How to improve the response to the refugee and migrant crisis in Europe
Vision Europe is a consortium of think tanks and foundations collaborating to address some of the most pressing public policy challenges facing Europe.
In 2016 the chosen theme is “to improve the response to the crisis of migrants and refugees in Europe”, with the final conference to be held on 21 and 22 November at the Calouste Gulbenkian Foundation in Lisbon.
As part of Vision Europe’s work toward the delivery of evidence-based policy recommendations on how to improve the response to the crisis of refugees and migrants in Europe, three groups of the consortium’s experts have written research papers on the three main axes followed by Vision Europe.
1) From conflict to equilibrium: the construction of a common ground for a social and political consensus on migration.
2) From reaction to pro-activity: the development of mechanisms for rapid and efficient action for an effective management of migration.
3) From fragmentation to integration: the construction of a European programme with common standards for the management of migration with the final objective of achieving the complete integration of those who seek it.
In “Exploring the Current Migration/ Integration ‘Crisis’— What Bottom-up Solutions?” Tiziana Caponio (University of Turin and Collegio Carlo Alberto) and Teresa M. Cappiali (Collegio Carlo Alberto) analyse the current migration/integration “crisis” from a bottom-up perspective by considering three different sets of responses: public opinion perceptions of the crisis, narratives and frames proposed by political groups and the media, and (good) practices undertaken by local authorities and civil society organisations.
Hameed Hakimi (Royal Institute of International Affairs, Chatham House), presents the Afghan example in “Understanding the Drivers of Migration to Europe: Lessons from Afghanistan for the Current Refugee Crisis”. This paper studies the implementation and impact of European approaches in Afghanistan, one of the primary source countries of refugees globally for almost four decades. This provides examples of lessons to be learned in the approach to other countries such as Syria which will continue to be a focus of humanitarian aid and development support for the foreseeable future.

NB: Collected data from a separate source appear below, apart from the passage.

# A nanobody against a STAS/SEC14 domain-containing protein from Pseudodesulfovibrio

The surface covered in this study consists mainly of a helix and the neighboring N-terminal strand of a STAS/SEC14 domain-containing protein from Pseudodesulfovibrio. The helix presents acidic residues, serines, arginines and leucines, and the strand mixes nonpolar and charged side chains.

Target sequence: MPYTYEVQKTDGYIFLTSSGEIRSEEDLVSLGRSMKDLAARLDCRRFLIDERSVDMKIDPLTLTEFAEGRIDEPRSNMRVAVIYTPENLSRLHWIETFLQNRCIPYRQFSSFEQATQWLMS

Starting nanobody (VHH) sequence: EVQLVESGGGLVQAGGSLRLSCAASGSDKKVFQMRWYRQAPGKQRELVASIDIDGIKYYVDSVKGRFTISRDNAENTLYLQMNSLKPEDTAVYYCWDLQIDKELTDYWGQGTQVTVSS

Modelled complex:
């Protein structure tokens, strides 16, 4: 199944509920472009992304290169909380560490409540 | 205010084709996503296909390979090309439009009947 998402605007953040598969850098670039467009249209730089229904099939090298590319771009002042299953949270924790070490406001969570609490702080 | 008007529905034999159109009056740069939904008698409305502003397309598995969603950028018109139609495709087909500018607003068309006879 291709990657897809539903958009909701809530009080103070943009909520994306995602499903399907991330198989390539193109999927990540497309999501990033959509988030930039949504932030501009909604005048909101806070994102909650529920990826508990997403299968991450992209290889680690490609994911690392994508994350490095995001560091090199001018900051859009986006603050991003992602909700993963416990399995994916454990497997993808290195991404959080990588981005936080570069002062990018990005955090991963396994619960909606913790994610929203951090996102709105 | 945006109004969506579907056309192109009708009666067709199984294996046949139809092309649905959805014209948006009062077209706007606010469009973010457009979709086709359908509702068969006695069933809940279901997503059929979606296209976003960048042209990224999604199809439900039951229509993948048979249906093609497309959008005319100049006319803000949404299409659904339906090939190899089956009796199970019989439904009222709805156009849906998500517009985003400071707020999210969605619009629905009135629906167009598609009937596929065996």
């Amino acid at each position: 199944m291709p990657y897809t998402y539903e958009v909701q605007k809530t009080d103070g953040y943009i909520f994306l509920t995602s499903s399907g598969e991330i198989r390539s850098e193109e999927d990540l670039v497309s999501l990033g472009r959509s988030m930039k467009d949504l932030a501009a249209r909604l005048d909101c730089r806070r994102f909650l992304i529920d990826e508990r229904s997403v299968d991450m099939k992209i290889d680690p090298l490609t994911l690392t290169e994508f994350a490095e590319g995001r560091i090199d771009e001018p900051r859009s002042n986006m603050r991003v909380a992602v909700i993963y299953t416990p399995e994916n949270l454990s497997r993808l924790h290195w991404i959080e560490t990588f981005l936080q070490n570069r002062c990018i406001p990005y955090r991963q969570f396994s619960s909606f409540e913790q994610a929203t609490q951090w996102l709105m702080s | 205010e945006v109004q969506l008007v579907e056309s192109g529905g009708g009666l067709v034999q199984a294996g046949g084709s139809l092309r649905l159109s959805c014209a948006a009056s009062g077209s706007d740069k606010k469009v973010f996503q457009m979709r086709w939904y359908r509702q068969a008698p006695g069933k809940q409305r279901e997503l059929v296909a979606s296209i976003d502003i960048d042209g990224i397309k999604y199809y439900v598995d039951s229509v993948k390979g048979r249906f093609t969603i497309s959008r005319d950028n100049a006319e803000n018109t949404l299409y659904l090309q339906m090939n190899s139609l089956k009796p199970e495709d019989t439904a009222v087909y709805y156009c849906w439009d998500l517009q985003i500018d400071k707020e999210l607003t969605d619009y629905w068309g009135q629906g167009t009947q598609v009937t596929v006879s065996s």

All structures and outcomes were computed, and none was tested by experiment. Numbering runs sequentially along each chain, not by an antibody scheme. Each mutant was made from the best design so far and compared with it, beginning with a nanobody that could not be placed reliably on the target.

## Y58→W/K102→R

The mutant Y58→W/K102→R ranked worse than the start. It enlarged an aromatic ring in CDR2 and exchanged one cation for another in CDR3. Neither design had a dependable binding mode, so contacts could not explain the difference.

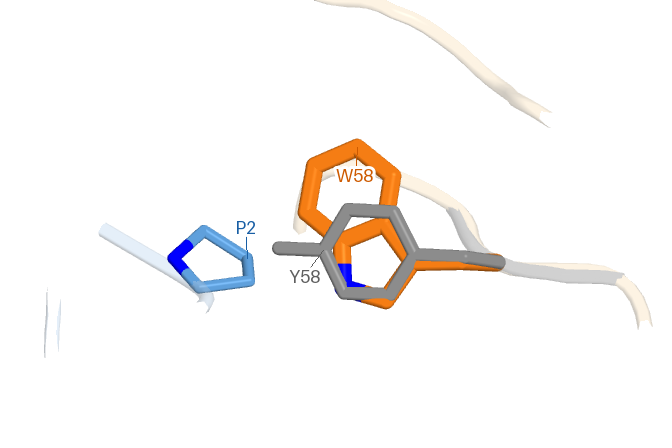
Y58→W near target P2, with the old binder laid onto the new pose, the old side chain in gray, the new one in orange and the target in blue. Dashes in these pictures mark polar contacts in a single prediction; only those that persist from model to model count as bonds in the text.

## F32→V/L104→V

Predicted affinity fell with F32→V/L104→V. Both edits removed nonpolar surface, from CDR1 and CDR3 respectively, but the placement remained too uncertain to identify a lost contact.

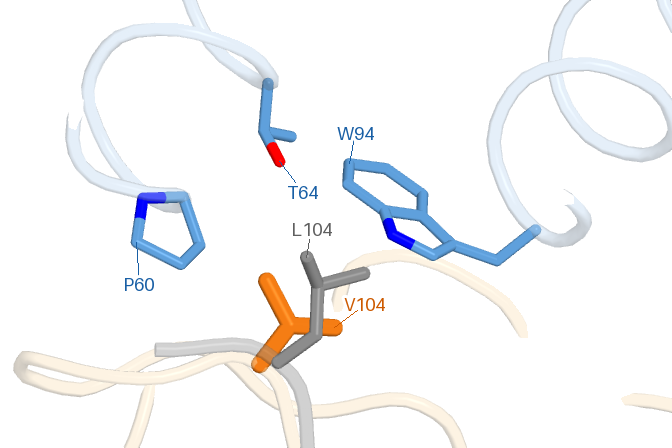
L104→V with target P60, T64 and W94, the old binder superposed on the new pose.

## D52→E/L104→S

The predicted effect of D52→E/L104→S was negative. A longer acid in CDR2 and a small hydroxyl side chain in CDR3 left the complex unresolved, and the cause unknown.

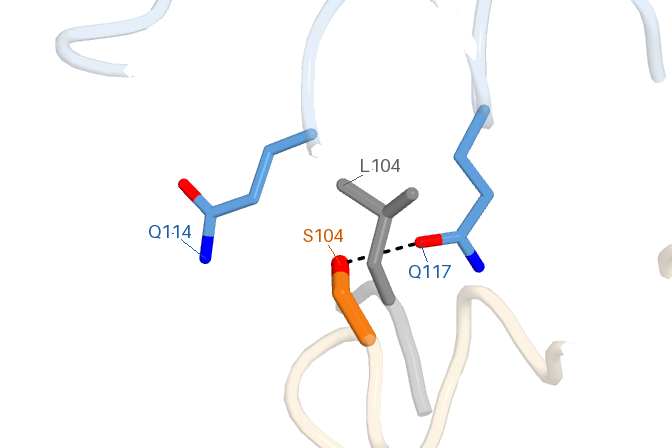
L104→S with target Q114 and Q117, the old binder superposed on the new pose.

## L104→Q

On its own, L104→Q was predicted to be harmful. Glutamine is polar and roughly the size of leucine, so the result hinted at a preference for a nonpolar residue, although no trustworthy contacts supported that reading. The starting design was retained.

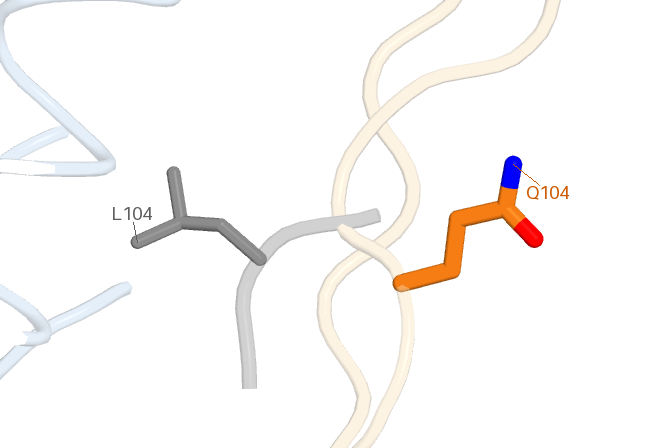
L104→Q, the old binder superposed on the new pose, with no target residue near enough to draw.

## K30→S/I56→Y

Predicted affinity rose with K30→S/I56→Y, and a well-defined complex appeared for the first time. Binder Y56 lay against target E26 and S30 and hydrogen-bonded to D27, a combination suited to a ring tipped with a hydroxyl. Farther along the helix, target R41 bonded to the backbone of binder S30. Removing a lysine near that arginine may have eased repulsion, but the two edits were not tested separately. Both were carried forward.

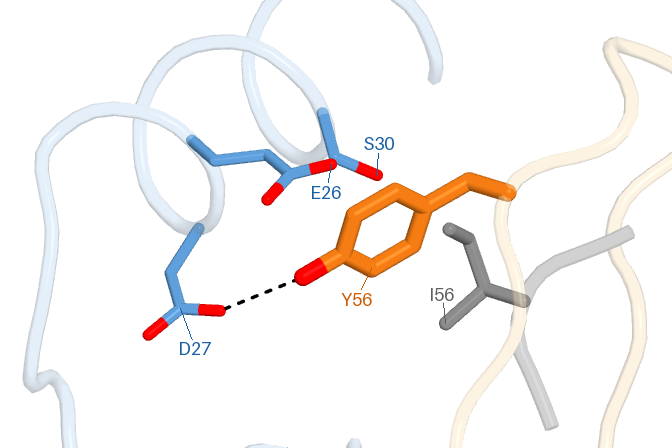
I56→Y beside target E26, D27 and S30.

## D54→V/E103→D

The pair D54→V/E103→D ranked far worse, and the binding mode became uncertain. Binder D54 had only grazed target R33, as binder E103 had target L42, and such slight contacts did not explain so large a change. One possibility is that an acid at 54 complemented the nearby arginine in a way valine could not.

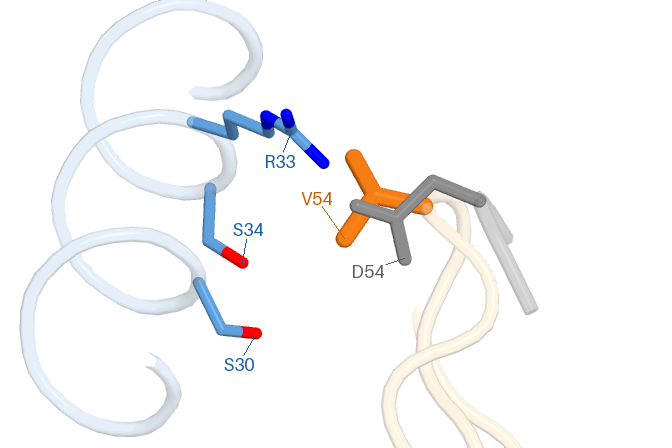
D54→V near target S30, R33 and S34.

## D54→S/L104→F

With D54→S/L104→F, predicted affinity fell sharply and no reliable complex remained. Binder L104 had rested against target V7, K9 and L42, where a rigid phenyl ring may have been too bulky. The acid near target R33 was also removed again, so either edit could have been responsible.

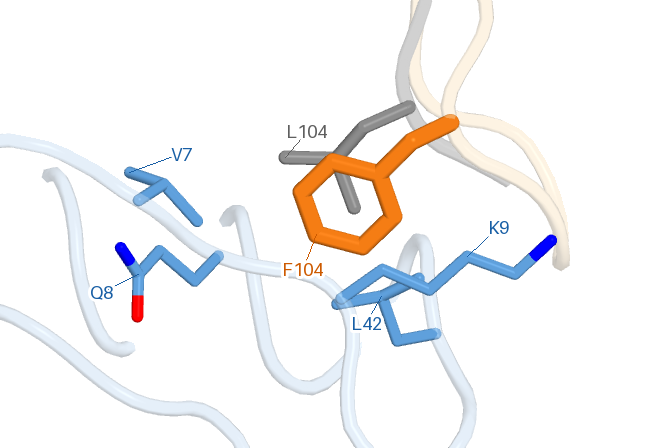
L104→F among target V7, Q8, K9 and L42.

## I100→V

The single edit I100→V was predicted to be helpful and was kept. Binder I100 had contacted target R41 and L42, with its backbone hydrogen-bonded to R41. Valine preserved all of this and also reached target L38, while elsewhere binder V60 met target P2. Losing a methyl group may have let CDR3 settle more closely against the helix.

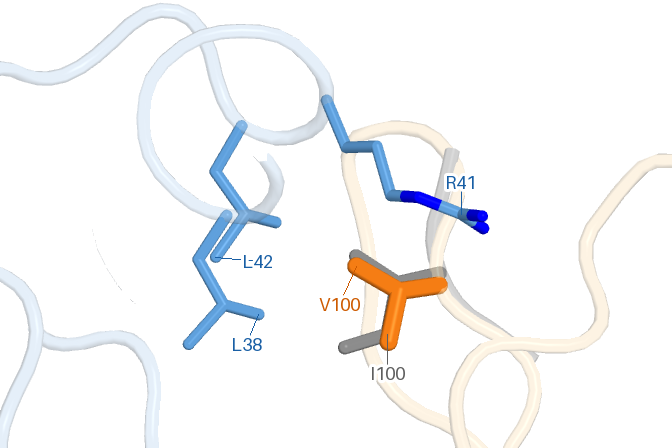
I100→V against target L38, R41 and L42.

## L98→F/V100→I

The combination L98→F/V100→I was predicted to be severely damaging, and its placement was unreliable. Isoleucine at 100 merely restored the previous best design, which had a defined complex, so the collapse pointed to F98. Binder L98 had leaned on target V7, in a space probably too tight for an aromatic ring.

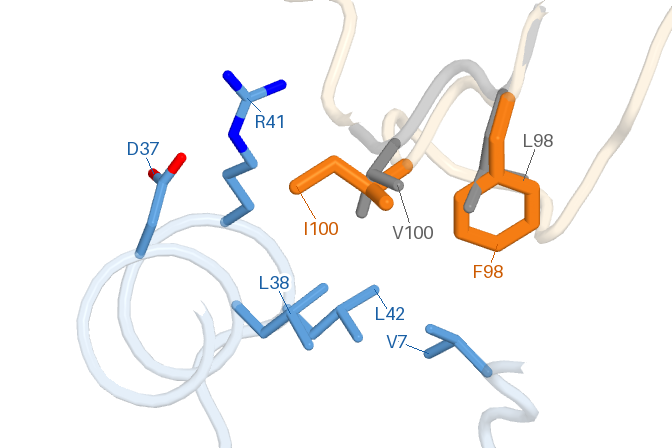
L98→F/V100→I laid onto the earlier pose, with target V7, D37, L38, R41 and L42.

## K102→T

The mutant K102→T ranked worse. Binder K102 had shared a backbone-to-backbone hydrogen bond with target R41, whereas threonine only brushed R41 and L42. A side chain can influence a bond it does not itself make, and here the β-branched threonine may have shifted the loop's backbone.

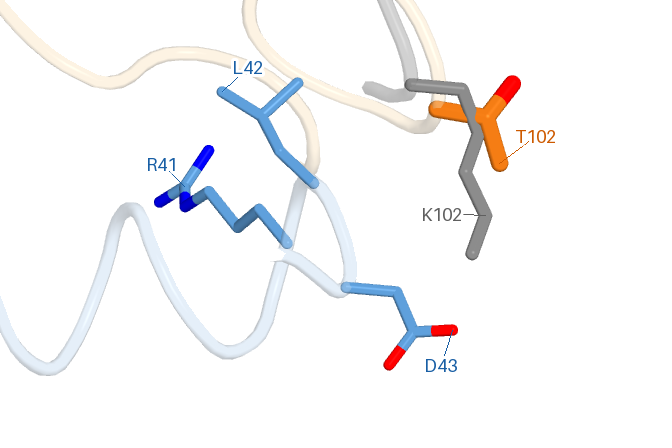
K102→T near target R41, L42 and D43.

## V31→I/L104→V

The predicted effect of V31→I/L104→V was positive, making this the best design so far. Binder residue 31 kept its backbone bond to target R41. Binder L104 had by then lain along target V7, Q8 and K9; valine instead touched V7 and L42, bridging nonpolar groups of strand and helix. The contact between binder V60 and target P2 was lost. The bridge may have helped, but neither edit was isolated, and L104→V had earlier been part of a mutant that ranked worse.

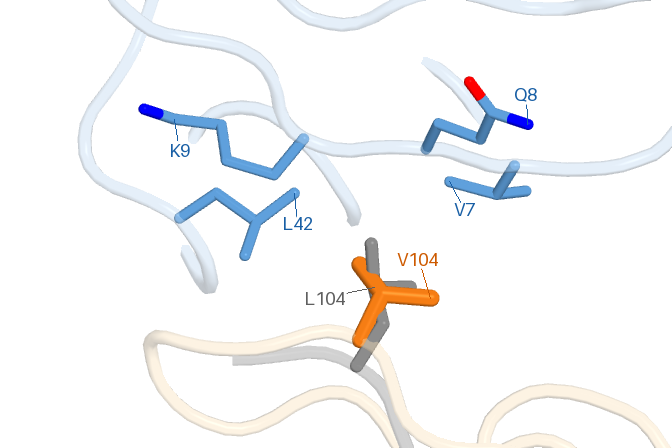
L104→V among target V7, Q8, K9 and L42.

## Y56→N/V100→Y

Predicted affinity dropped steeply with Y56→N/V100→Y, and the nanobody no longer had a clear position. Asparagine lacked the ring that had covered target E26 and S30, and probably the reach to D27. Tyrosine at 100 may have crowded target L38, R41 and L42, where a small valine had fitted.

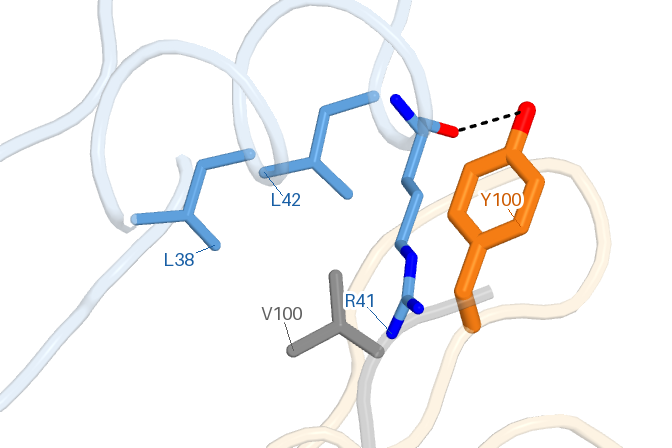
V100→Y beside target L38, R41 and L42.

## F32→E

Integration is no longer a peripheral policy area, if it ever was. But more than any time in the past, it is at the forefront of the minds of Europe’s policymakers. Many of the structural adaptations needed to turn this crisis into an opportunity that will benefit everyone. But to truly make this work, everyone has to play their part. Demetrios G. Papademetriou (Migration Policy Institute (MPI) and MPI Europe) and Meghan Benton (MPI) approach these matters in “From Fragmentation to Integration: Towards a ‘Whole-of-Society’ Approach to Receiving and Settling Newcomers in Europe”.
Through research, publications and an annual summit, Vision Europe aims to be a forum for debate and a source of recommendations to improve evidence-based policymaking at both the national and EU level and to foster appropriate European integration.